*** Supplied material ***

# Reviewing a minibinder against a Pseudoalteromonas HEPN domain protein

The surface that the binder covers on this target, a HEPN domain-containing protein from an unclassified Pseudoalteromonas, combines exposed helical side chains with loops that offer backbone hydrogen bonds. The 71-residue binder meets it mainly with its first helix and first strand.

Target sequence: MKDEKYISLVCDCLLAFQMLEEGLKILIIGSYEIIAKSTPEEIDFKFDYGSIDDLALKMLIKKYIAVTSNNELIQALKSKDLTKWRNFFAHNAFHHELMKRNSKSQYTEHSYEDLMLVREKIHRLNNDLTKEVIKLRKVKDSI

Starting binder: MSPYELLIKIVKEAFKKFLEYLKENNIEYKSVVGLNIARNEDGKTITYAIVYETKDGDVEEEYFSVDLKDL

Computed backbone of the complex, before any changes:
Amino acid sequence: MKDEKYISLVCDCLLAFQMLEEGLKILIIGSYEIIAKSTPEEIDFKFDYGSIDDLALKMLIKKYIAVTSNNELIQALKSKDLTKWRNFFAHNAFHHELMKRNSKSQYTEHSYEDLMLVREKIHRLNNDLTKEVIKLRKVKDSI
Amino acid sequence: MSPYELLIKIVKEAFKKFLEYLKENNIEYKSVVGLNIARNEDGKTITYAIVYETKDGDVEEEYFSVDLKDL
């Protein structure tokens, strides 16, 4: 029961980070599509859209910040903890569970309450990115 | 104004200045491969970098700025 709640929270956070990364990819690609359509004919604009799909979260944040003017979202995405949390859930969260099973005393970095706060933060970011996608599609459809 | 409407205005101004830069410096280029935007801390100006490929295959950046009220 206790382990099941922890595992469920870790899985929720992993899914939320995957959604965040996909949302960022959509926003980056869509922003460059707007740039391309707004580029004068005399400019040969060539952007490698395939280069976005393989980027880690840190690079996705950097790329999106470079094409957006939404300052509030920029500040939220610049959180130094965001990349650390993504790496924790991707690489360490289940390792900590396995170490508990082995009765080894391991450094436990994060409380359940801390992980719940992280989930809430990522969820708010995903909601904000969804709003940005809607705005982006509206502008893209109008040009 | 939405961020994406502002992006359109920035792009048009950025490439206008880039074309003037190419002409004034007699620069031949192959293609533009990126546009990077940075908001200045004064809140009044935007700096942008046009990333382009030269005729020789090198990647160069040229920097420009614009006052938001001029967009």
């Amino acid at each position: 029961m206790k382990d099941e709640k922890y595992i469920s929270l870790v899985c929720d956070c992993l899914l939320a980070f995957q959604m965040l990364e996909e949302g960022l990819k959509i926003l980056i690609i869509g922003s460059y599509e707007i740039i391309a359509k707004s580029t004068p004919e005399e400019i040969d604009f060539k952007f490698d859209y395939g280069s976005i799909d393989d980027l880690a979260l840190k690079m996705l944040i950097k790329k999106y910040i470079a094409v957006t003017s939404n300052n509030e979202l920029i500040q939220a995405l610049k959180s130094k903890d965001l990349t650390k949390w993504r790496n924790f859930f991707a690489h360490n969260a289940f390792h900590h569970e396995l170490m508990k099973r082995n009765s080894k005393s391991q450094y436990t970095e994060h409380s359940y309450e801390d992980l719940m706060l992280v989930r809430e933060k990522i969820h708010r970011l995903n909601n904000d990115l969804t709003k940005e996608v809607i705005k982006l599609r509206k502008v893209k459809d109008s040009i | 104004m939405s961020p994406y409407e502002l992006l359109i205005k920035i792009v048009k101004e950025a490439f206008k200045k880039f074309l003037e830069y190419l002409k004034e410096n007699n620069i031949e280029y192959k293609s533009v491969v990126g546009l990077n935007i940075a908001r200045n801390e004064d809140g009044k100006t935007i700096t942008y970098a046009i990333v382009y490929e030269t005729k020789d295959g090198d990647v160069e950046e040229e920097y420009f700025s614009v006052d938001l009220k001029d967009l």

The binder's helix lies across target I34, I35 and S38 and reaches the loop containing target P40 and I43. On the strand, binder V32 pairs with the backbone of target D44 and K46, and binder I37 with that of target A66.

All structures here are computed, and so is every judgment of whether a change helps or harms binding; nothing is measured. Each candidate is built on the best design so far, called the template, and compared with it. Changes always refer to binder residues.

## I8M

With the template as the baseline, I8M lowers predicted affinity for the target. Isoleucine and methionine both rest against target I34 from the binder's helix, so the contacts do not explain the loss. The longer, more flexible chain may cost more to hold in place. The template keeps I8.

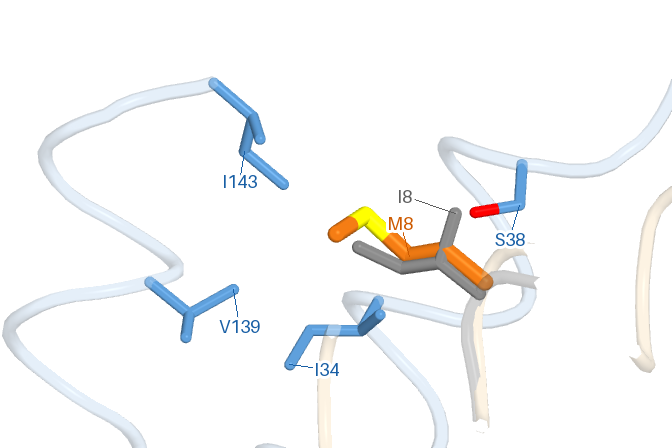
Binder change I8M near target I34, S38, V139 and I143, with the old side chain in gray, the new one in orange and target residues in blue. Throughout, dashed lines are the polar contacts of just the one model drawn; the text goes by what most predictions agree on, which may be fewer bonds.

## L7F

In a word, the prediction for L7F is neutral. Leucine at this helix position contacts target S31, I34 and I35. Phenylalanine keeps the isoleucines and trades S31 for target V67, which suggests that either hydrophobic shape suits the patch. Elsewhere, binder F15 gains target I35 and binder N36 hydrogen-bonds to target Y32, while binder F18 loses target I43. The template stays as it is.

***

What this task involves: Search the entries for the string "side" and collect each line that has it.

Answer:
The surface that the binder covers on this target, a HEPN domain-containing protein from an unclassified Pseudoalteromonas, combines exposed helical side chains with loops that offer backbone hydrogen bonds. The 71-residue binder meets it mainly with its first helix and first strand.
Binder change I8M near target I34, S38, V139 and I143, with the old side chain in gray, the new one in orange and target residues in blue. Throughout, dashed lines are the polar contacts of just the one model drawn; the text goes by what most predictions agree on, which may be fewer bonds.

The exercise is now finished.